As veterinarians, one of the most important reasons we advocate for annual sheath cleaning is to inspect the penis and sheath to look for cancerous lesions. Squamous Cell Carcinoma is the second most common equine tumor, and the penis and sheath are common areas for this type of cancer to be found. Older geldings and/or those with unpigmented genitalia, such as Appaloosas and Paints, are more likely to develop squamous cell carcinoma. Current research also indicates that excessive accumulation of smegma can also predispose to the development of cancerous lesions. Annual sheath cleanings performed by your veterinarian allows them to both A) Remove the buildup of potentially harmful smegma and B) Thoroughly inspect the sheath while your horse is relaxed and sedated. If your veterinarian does find a worrisome lesion, they can work with you on the best plan for your horse to ensure the tumor does not grow or spread. In general, squamous cell carcinomas are locally aggressive but slow to spread to other organs, meaning the sooner your veterinarian can find and treat the growth, the better the prognosis is for your horse.

Another reason to have your gelding’s sheath cleaned annually is to remove the “bean”; an accumulation of smegma in the urethral fossa at the end of the penis. For some horses this accumulation is small and not an issue, but in others it can be the size of a marble or larger, and become painful for your gelding and/or make it difficult for them to urinate. Many horses will be resentful of having the bean removed without proper restraint and sedation, which is another excellent reason to have it done by your veterinarian. Even after sheath cleaning and bean removal, some horses may begin to accumulate smegma as soon as a week post-cleaning. This is normal in a lot of horses, and a low level of smegma is helpful in that it acts as a lubricant and protective covering for the penis. The purpose of the cleaning and bean removal is to get rid of any excess that could cause an issue.

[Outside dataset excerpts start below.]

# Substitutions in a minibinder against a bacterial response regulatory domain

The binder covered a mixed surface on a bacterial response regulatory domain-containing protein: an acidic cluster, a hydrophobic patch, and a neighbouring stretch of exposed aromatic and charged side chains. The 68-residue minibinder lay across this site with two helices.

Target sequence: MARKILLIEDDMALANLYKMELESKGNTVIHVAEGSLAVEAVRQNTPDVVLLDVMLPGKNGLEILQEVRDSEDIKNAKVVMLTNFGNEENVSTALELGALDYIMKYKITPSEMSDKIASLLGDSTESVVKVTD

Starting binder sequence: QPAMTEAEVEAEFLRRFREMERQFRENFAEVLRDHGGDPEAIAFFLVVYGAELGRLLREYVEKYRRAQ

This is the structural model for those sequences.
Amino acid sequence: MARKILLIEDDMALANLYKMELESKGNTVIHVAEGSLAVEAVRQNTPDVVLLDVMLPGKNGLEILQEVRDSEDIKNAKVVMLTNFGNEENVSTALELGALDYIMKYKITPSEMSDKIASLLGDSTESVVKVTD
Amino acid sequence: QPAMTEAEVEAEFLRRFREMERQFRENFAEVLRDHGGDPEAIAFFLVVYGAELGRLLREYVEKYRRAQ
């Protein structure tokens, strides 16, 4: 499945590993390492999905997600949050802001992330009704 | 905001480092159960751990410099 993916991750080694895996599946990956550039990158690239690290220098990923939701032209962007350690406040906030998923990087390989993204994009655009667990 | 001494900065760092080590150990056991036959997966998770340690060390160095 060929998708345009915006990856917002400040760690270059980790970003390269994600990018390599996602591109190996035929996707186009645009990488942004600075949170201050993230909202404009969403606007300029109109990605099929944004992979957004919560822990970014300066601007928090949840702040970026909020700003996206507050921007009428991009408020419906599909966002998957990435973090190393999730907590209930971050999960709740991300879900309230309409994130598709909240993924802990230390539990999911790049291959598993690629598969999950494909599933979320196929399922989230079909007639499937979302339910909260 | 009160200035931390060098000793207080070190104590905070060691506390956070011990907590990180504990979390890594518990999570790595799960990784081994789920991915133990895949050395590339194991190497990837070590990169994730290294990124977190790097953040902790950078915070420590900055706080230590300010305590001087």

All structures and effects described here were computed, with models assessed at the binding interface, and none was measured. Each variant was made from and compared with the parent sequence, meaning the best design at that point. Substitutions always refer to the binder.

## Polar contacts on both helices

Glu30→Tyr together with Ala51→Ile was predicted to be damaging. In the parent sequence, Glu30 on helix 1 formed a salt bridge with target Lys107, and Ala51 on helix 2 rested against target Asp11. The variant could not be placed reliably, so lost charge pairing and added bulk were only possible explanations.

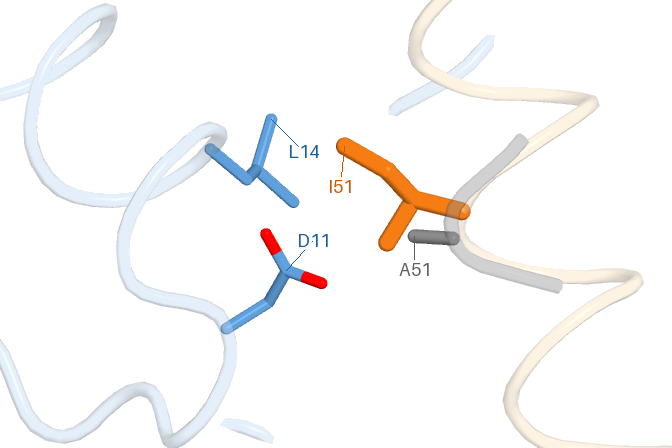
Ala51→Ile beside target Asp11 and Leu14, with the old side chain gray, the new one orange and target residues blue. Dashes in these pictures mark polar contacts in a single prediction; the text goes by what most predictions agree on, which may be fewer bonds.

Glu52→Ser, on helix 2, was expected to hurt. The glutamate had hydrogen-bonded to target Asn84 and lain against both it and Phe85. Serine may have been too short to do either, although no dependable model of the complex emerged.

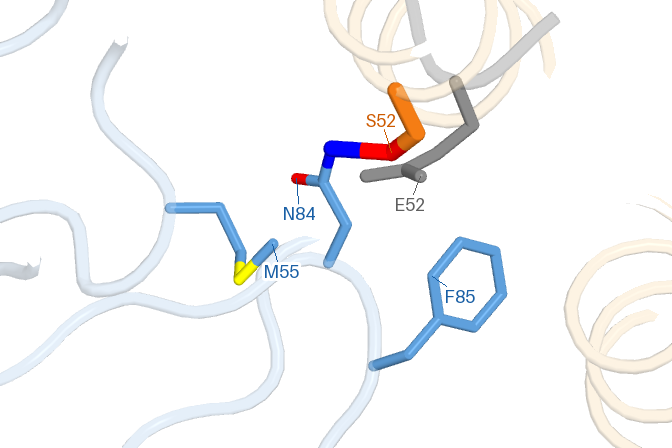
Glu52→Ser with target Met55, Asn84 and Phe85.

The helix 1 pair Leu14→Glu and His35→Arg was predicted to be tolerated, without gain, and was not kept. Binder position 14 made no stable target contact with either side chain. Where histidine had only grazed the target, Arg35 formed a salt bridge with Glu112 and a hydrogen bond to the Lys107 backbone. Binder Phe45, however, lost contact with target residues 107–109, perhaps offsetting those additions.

We love our geldings and want to make sure that they’re happy and healthy. Having your gelding’s sheath cleaned and looked over annually by your veterinarian is an important way to ensure that they are both comfortable and free from any potentially cancerous lesions. If you have any questions or notice anything on your horse’s sheath between annual cleanings, be sure to contact your veterinarian to discuss your concerns early-on before anything has time to progress.